We recently have moved across country so I can see how he likes to keep in touch with friends through this game, but honestly he's been at this same habit for years. It seems as though his life is built around the game -- ok I will stop to spend a little time with the family, but go back to what I really want to do. Ok I will change a diaper, now back to the game. He used to work nights, come home at 3 a.m. and play until 7 a.m., sleep the day away and then go right back to work. I never saw him! Now that he is on days (only has been for about a month 1/2) I at least see him more and on weekends, but he still rather play his games then do most things.
I'm wondering if you can offer me any advice. I don't want to "make him" quit and deprive him of his game-time, but I don't think he should be on there hour after hour while I'm taking care of the kids on my own (a 2 year old and a 4 month old that need a lot of attention).
Also in our relationship, he really tries to make me the "mother" role, which I refuse to play. Like when I try to wake him up to attend an event. He groans and acts like a baby and doesn't get up. I missed my best fried's mother's funeral because I just couldn't get him out of bed. He also groans and whines when I ask him to do other things -- such as chores around the house, taking the garbage out, etc. I am the oldest in my family and he is the youngest, so it's easy to sometimes fall into that role. I just wish he'd stop making me treat him like a child and that he could step up and become more responsible in life.

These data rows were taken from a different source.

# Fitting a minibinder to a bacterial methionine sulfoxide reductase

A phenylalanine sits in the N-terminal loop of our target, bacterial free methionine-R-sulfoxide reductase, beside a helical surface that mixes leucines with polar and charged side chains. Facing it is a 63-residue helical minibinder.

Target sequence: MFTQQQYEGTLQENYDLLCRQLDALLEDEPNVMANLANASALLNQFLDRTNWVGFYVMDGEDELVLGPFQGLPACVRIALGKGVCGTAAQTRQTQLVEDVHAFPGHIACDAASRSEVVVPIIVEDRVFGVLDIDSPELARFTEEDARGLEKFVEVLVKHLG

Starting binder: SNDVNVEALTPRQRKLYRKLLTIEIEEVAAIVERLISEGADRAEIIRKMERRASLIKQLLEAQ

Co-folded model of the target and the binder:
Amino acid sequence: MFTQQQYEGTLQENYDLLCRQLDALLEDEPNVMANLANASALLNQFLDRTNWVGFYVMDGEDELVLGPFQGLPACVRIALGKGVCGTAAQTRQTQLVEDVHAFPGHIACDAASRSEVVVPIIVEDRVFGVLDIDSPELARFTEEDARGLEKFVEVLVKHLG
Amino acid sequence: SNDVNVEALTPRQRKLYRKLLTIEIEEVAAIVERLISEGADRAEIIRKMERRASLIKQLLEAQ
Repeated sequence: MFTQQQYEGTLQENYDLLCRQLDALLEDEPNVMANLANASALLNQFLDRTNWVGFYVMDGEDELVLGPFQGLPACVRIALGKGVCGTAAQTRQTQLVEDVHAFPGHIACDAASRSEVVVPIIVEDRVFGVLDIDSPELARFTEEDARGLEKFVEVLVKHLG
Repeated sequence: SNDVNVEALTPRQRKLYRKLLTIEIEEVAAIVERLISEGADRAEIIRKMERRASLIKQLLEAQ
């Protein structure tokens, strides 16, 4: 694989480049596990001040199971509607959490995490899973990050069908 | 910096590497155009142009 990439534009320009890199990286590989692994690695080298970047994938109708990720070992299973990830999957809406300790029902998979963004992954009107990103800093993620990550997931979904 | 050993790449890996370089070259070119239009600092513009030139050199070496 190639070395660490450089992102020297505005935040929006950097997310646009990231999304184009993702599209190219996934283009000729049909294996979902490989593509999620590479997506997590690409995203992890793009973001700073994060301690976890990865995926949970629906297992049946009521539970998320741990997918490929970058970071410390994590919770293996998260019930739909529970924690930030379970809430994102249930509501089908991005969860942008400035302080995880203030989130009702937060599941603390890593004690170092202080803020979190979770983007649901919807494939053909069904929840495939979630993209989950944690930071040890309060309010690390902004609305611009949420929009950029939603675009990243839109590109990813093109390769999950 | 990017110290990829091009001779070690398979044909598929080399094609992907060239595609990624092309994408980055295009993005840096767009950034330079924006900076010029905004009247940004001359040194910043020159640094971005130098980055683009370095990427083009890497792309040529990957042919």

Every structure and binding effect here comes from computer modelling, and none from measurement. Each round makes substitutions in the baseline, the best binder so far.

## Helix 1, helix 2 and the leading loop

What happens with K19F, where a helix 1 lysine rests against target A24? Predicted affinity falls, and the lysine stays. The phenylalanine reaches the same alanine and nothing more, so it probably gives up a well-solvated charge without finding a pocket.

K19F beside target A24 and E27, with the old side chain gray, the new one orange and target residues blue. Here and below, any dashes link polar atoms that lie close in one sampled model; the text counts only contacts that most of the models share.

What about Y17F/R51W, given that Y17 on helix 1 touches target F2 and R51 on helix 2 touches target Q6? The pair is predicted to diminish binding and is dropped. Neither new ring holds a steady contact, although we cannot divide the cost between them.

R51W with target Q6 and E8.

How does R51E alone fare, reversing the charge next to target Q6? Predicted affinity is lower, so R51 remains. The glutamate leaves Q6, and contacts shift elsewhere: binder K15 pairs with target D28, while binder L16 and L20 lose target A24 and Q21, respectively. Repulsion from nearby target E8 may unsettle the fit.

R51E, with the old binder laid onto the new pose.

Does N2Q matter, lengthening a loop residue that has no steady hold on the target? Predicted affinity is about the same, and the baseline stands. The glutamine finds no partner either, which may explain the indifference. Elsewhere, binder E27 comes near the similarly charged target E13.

I think that in some ways my husband was ignored growing up, being the youngest of 4, so his parents had seemed to try to make up for it but coddling him at times. He was diagnosed w/ A.D.D. so because of it my mother-in-law blamed a lot of his "lazy ways" on it. Even now she tries telling me that "her son needs exact direction to get things done, like when he was a boy. Ok put this toy away. Not put that toy away." I think she's raised him to only respond to people TELLING him to do, rather than him doing it for himself. Even then he tries to fight it.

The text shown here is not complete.